When he was finally freed from the gem, he attached himself to the creature who broke that stone. Leopold . Legion rooted himself deep into his new vessel, attaching himself to Leopold, taking possession, the two becoming one. The vessel was the pot from which he could grow into this world, spreading his branches far and wide, claiming others, branding them, enslaving them. And while his foothold in this world depended on Leopold living, he could still travel along those branches and control them from afar.
His duty was to open the way for his master’s return, to ready this world for its purification, when the vermin known as mankind would be purged out of this earthly garden.
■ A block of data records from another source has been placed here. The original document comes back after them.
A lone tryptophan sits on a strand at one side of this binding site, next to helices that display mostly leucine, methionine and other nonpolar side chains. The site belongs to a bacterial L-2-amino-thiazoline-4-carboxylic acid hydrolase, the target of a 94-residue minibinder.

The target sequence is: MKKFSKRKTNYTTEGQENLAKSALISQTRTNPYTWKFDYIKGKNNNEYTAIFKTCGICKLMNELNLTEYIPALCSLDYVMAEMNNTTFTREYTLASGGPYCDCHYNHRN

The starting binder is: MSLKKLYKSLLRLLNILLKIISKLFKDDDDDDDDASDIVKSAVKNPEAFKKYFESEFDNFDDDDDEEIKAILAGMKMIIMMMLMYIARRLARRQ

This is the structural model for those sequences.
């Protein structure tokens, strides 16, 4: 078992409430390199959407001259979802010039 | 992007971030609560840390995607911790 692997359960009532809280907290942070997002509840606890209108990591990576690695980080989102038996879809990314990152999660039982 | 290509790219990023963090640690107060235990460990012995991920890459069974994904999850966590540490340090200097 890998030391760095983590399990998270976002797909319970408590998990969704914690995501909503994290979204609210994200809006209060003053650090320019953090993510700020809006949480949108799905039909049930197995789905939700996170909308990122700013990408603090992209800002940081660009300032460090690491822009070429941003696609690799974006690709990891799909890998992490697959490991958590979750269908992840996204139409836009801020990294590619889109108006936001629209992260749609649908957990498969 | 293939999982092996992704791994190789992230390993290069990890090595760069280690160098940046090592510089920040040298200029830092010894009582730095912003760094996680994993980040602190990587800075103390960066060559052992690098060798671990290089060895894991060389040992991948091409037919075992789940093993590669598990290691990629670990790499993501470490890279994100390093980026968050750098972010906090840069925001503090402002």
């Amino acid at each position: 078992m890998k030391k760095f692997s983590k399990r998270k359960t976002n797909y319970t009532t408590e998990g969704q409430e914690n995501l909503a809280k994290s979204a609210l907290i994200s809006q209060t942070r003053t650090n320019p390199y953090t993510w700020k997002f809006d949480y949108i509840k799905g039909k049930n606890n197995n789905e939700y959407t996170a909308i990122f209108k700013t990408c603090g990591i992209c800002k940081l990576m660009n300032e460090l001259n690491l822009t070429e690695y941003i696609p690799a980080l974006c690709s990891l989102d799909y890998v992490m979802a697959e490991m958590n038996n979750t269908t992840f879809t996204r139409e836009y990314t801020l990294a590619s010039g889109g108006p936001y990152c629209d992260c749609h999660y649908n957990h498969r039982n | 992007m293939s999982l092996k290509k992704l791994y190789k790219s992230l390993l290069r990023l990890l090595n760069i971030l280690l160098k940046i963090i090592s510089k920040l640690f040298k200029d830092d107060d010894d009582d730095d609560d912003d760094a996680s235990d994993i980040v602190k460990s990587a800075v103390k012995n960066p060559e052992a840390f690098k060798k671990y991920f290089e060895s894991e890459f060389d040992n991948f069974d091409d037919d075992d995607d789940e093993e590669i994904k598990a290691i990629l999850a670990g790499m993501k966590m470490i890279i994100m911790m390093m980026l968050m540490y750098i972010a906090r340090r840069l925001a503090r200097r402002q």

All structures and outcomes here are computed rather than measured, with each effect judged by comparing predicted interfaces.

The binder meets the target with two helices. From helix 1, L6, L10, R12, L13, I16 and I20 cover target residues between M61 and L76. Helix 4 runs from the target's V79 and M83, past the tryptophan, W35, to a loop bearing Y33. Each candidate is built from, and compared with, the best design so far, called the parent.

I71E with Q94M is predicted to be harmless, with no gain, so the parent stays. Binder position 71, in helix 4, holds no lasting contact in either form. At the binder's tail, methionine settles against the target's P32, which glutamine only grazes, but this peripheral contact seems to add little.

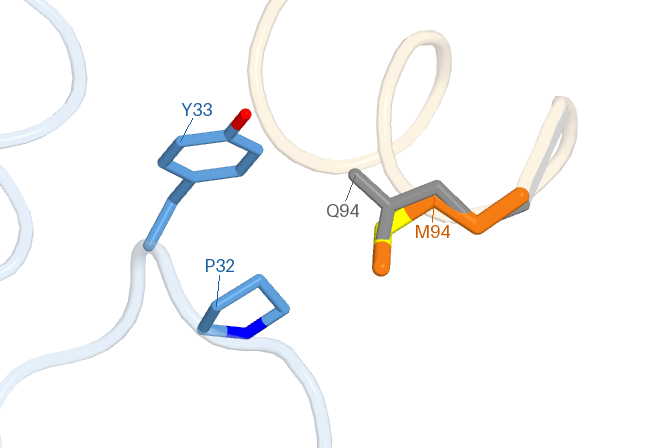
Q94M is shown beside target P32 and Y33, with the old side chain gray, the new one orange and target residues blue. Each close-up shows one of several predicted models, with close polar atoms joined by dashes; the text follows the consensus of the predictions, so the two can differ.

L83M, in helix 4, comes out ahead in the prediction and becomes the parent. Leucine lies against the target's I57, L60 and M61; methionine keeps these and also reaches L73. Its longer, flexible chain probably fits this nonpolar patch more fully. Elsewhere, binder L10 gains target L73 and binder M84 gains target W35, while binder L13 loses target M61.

The dark angel had promised Legion this paradise, but before he could be awarded this prize, he must first complete his task.
And now he knew there were forces aligned against him.
That he also learned from the flickering flame inside him.
Legion did not fully understand that threat, but he recognized that his vessel fought to keep certain scraps hidden from him. Moments ago, he felt that flame of Leopold’s spirit flare brighter with shock, saw it shudder in the darkness, drawing his attention. From that smoke, he learned a name, put a face to it.
The Warrior of Man .
But not just that name. Others slipped free, too, as memories burned away to smoke.
The Knight of Christ .
The Woman of Learning .
Whispers of prophecy rose with that smoke, along with an image of a book written by the very Son of God. He studied that flame now, trying to learn more.
Who else stands in my way?
March 17, 8:32 P.M. PST
Santa Barbara, California
Talk about an exercise in futility…
With gritted teeth, Tommy shinnied up another couple of inches on the knotted rope that hung from the center of the gymnasium. Below his toes, his classmates yelled either words of encouragement or insults. He couldn’t really tell which from up there, especially past the pounding of his heart and gasping of his breath.